Since the 2008 financial crisis and the European debt since 2010, and their impact on African exports, strengthening regional integration appears as an alternative to build resilience to shocks and promote economic development in West Africa. Experience shows that the debt crisis in Europe has affect negatively exports of several African countries. Similar effect has been observed during the recent decrease in commodity prices.  In this context, and given that countries of the Economic and Monetary Union of West Africa (UEMOA) are agriculture dominant countries with the share of agricultural value added in the GDP representing between 20% and 46% of Countries, boosting Intra regional trade in agricultural products can serve as a key factor for inclusive  development of countries in West Africa.

The inclusiveness of the development is strengthened by the fact that most of the population in West Africa live in rural area do not mainly benefit from the growth. Intra-regional trade in agricultural products in such a condition could contribute to reduce, inequality and poverty. 

Beside value chain development and the level of processing, one of the constraints to trade in West Africa is the quality of transport and the related cost of transportation and logistics including Non-Tariff Barriers that jeopardize competitiveness of West African products as compared to imported goods.  Most of the time several goods imported from out of the continent have been more competitive than the intra WAEMU products.
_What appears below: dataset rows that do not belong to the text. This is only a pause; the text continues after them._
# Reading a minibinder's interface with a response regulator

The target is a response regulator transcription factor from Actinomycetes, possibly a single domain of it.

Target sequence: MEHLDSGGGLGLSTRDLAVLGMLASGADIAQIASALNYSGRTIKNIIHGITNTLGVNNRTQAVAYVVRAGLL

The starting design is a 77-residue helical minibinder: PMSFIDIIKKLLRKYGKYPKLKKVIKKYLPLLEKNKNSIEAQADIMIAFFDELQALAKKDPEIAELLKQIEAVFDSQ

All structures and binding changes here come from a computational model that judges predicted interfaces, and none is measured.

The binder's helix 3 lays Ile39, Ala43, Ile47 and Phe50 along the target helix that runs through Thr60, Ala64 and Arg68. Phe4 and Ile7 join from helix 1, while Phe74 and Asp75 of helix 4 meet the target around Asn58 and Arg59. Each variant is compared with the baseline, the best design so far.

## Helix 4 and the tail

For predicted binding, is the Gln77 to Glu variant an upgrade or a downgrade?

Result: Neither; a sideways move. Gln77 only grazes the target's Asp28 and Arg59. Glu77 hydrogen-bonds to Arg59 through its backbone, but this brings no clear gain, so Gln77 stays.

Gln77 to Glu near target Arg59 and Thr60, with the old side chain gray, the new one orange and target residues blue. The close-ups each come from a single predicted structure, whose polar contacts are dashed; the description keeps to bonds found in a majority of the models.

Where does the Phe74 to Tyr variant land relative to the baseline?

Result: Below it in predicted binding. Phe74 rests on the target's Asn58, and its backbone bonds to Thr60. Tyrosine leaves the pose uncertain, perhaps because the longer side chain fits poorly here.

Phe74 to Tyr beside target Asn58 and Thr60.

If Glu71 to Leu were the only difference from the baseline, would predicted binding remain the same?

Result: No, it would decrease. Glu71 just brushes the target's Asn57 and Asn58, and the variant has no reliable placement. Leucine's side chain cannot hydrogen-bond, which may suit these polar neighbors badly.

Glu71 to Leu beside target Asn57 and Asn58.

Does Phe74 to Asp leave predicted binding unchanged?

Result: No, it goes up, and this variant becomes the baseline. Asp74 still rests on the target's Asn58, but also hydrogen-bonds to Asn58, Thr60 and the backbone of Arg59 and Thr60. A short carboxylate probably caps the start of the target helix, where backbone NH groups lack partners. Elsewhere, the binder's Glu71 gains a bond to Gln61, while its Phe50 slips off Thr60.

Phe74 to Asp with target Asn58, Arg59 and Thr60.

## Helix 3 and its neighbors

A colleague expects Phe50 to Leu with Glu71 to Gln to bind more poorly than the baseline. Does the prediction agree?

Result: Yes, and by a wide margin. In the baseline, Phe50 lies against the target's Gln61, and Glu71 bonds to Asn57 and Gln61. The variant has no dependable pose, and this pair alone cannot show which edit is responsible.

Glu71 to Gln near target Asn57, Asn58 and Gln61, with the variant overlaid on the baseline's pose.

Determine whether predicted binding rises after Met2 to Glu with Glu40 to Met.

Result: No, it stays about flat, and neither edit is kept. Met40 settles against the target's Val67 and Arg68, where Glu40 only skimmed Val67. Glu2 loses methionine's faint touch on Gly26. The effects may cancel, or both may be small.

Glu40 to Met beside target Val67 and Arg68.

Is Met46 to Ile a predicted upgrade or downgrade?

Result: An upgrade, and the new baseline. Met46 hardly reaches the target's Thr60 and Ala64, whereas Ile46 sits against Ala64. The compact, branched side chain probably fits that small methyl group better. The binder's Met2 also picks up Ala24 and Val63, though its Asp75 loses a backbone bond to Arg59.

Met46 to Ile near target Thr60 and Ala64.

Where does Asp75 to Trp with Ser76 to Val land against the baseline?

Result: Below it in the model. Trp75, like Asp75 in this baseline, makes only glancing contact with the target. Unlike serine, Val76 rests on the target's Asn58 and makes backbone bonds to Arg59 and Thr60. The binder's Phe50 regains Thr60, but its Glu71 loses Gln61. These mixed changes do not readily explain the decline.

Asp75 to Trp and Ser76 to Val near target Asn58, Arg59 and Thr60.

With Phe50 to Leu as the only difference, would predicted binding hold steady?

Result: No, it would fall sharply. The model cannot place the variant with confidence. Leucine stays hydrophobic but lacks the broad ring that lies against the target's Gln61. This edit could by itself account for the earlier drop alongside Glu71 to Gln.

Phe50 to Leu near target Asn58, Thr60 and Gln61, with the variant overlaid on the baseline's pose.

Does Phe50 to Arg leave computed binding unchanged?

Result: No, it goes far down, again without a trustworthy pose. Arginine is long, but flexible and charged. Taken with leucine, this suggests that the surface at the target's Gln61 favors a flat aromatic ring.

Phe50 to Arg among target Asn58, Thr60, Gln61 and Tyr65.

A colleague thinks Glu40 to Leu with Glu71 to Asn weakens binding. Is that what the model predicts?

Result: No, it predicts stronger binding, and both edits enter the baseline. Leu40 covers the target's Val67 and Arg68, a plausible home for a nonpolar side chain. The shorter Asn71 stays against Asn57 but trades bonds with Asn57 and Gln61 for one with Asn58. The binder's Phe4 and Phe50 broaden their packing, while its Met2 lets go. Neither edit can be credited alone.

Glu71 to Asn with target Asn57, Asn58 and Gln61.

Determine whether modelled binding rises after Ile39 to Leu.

The main research question is on the impact of transport and logistical cost on intra-WAEMU trade. The paper analyzes the determinants of intra-WAEMU trade in agricultural products and therefore the variables on which policymakers could act to promote intra-regional trade. The analysis uses panel data in a gravity model for the period 2001-2012 covering height (8) West African Countries. The results indicate that the two gravity factors meaning the level of development measured by GDP as well as the distance are highly significant at 1% with the expected signs.

As far as the three variables added in the extension of the model, meaning population, Foreign Direct Investment and the level of integration, are concerned, FDI have a strongly positive effect at 1%, population has a negative impact at 5% and the level of integration has a positive but non-significant effect on the intra-regional trade in agricultural goods. The level of development measured by the GDP is strongly positive

Overall, a 1% increase in GDP leads to 1.2% increase in intra-regional export of agricultural goods while a 1% increase in the distance leads to 2.3% decrease in intra-regional trade.   As for FDI, a 1% increase in FDI leads to 0.2 increase in intra-regional export. The negative effect of the population is consistent with the Lindert Hypothesis according to which countries of similar level of development trade among themselves. The level of integration has a positive effect but non-significant probably because the eight (8) countries considered belong all to WAEMU.

These results call for some policy recommendations including the following:

-Construction/modernization of West African Corridors to facilitate connection among Wes African Countries

-The implementation of structural reforms in West Africa that can make the West African environment more attractive for Foreign Direct Investment

-This suppose that some of the governance issues have been resolved including the conflicts/wars, the security issues (including Islamic State in West Africa and other rebellious groups).